Моя жизнь
Шрифт:
В Париже, куда он был, по собственным словам, «вытолкнут самой судьбой», происходит окончательная кристаллизация его стиля, ставшего одним из самых ярких проявлений авангарда начала века.
В столице Франции Шагал, как и на родине, недолго учился в обычном смысле — посещая свободные академии Гранд Шомьер и Ла Палетт. Настоящей «академией» станут для него Лувр и Люксембургский музей, салоны и частные галереи, а также улицы великого города, освещенные неповторимым «светом-свободой». Шагал живет в знаменитом «Улье» на Монпарнасе, дружит с поэтами. Увидев его произведения, Аполлинер произносит слово, из которого впоследствии произведет новый искусствоведческий термин — «сюрреализм» — и пишет в честь Шагала стихотворение. Стихи посвящает ему и недавно вернувшийся из странствий по России Блэз Сандрар. Произведения Шагала названы в них «плодами исступления», а сам он предстает готовым «каждый день совершить самоубийство» [61] .
61
Сандрар
Сходные впечатления вынес в те годы из контактов с Шагалом искусствовед А. Ромм. В своих неопубликованных воспоминаниях он пишет, что его особенно поразила способность художника удивляться обычным вещам, как будто он «только что воплотился».

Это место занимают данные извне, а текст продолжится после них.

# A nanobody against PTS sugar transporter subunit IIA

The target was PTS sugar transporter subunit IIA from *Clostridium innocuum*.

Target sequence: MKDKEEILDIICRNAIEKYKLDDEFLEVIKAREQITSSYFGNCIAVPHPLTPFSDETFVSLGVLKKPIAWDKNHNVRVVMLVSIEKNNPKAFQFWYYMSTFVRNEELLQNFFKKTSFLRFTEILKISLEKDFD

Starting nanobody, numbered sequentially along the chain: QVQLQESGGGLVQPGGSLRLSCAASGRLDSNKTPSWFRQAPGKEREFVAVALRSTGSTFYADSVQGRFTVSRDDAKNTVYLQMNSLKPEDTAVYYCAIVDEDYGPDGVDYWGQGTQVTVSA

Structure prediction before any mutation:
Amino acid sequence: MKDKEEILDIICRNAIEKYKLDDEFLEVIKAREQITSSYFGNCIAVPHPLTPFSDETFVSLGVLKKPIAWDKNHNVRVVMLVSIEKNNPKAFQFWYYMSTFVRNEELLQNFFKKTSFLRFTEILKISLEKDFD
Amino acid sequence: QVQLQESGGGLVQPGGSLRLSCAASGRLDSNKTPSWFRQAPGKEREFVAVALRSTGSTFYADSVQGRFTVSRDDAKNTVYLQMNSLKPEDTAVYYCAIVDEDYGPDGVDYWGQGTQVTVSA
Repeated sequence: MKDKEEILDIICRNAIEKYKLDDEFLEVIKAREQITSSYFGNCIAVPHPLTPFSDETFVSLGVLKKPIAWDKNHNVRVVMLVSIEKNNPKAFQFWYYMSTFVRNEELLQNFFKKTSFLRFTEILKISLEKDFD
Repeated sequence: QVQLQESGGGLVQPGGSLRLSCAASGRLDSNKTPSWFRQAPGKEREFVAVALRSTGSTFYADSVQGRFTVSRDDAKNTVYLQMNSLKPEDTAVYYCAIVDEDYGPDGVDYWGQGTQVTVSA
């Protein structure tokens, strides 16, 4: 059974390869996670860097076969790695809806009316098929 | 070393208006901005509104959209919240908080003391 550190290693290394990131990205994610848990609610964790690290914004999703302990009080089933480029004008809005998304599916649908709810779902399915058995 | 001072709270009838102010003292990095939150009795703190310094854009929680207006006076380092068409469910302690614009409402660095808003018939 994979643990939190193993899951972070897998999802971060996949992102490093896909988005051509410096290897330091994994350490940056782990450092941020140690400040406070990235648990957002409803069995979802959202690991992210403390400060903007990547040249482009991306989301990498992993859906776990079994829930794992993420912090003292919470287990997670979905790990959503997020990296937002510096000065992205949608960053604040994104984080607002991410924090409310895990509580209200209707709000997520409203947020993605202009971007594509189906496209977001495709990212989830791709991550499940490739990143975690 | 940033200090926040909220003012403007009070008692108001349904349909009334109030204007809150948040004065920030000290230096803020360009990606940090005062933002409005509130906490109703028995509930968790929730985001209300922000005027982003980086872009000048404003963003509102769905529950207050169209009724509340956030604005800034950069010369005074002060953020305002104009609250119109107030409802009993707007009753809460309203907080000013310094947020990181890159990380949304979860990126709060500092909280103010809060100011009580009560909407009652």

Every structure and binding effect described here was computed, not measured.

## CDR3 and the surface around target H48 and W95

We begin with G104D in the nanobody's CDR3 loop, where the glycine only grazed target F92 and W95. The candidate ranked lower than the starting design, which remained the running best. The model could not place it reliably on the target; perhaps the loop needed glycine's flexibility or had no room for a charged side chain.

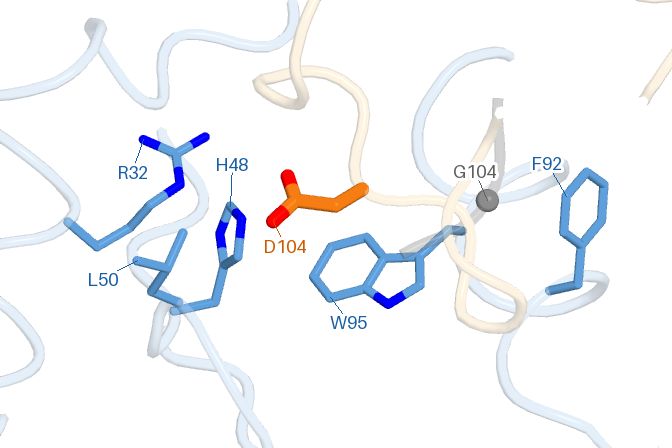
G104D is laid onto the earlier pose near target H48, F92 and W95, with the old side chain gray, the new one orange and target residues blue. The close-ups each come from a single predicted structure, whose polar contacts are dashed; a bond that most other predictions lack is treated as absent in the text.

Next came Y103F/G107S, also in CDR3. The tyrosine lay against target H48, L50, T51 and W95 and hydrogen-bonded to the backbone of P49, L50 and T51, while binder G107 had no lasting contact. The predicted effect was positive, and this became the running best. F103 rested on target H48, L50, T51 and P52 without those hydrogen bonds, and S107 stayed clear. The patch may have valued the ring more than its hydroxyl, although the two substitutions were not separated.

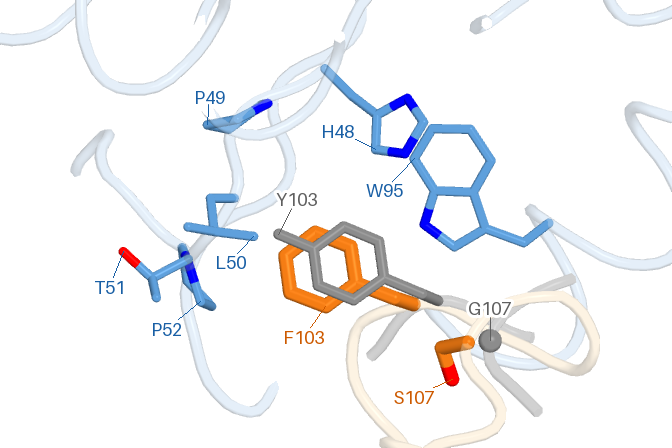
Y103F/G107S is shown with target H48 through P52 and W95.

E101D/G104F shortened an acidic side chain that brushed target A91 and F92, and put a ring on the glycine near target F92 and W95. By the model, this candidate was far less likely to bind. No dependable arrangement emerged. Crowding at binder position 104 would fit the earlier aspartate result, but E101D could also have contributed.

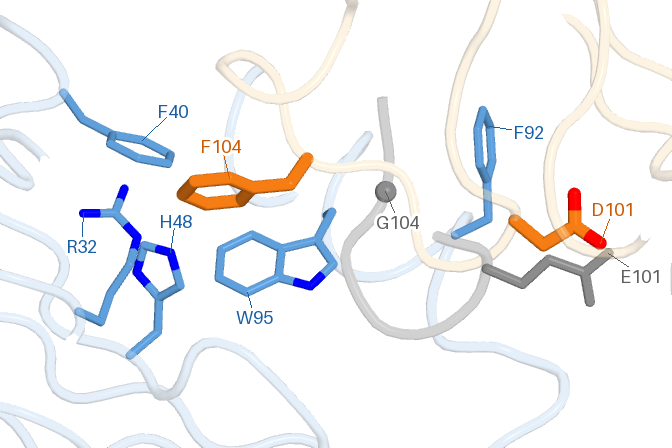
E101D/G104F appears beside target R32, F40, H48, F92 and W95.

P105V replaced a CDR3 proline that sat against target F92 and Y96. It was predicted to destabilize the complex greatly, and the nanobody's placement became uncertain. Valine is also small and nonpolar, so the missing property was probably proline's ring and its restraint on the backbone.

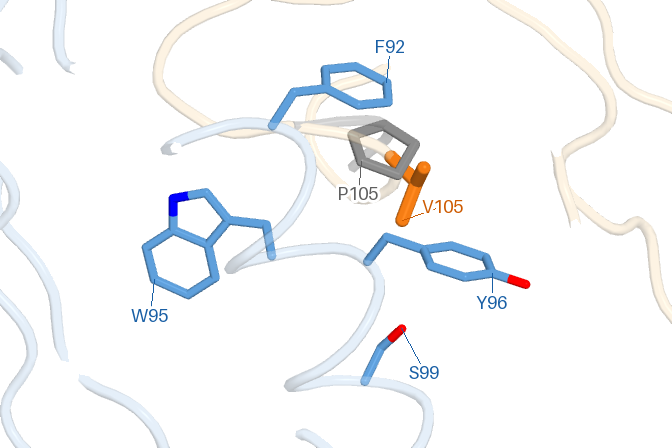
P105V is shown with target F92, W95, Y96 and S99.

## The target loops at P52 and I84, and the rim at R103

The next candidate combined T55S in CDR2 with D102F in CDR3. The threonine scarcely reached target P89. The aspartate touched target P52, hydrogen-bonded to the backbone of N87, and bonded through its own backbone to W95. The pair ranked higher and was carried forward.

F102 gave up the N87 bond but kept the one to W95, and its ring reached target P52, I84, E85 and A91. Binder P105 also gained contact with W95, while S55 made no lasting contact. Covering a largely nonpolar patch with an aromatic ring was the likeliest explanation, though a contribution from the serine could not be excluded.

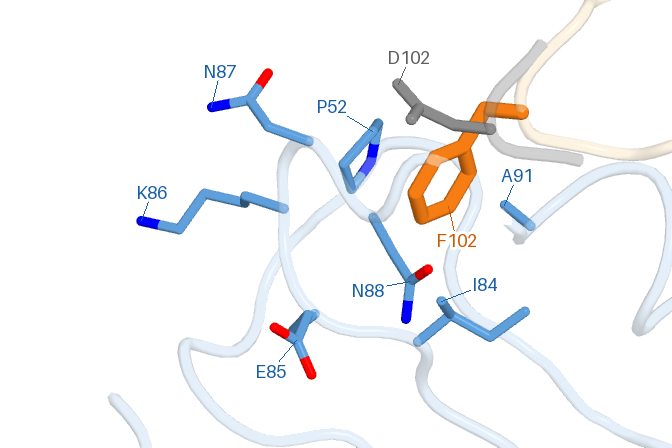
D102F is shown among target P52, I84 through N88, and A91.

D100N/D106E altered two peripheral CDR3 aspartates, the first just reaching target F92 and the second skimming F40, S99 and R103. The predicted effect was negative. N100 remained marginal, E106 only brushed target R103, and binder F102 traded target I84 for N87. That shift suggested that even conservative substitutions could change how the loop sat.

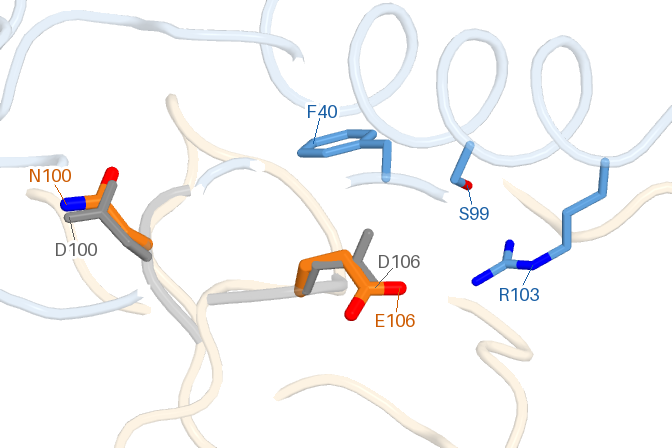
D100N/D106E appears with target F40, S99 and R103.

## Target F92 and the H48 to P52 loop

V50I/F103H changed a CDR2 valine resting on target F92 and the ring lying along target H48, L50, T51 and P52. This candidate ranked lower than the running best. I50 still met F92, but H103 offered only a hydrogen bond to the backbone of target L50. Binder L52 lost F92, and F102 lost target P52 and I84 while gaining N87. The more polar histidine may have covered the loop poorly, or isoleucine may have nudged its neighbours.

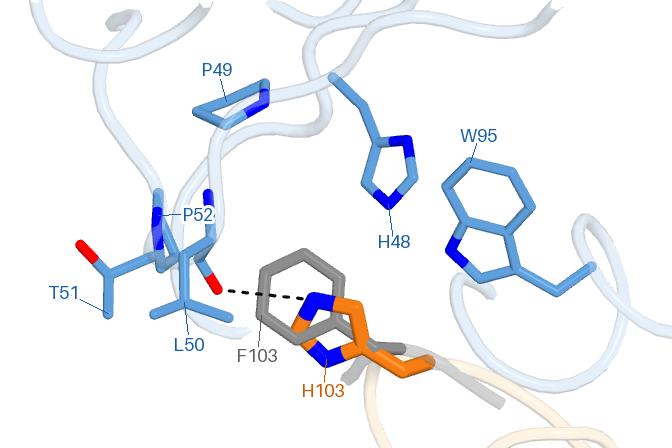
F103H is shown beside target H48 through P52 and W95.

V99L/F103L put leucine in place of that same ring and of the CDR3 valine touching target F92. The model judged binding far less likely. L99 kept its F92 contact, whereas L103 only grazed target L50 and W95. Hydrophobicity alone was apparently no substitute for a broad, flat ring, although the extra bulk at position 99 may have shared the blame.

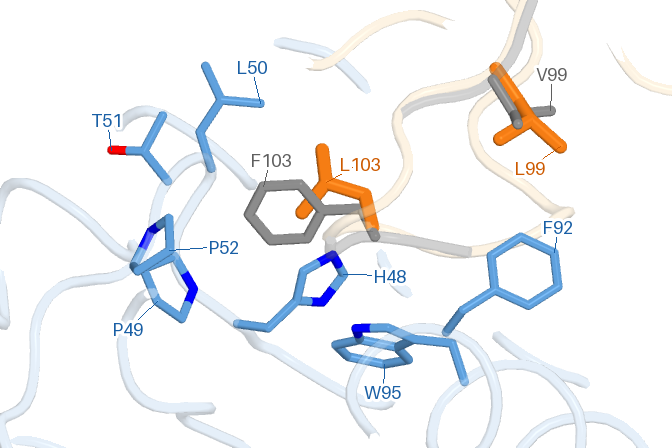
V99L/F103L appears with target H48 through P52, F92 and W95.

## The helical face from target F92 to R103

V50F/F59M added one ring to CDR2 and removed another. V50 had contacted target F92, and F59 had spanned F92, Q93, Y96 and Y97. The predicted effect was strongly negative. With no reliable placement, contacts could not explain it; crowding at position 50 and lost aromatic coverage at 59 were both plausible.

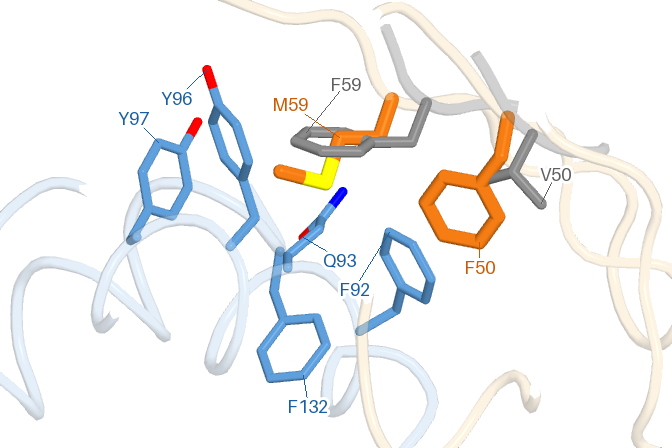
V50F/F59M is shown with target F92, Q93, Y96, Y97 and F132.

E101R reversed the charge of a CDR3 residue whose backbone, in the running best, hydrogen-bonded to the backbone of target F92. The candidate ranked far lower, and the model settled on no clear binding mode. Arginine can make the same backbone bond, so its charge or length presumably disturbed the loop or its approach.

В Париже Шагал испытал, по его выражению, «революцию видения» (или «революцию глаза»), суть которой состояла в том, что он научился мыслить более автономно от натурного мотива, свободно высказываться о мире, используя язык пластики, цвета и света, который обретал в его работах всю силу своей выразительности. В живописи Шагала тех лет ощутимы влияния фовизма, кубизма и кубофутуристического стиля Р. Делоне и близких ему художников, который Аполлинер окрестил «орфизмом» (в силу его «музыкальности» и потому, что в нем, как в античном орфизме, сочетались организующее — «аполлоническое» и стихийное — «дионисийское» начала). Позже образ Орфея будет не раз возникать в работах Шагала как олицетворение способности художника проникать в процессе творчества в глубины подсознания, верности в любви и потребности оглядываться назад — в прошлое.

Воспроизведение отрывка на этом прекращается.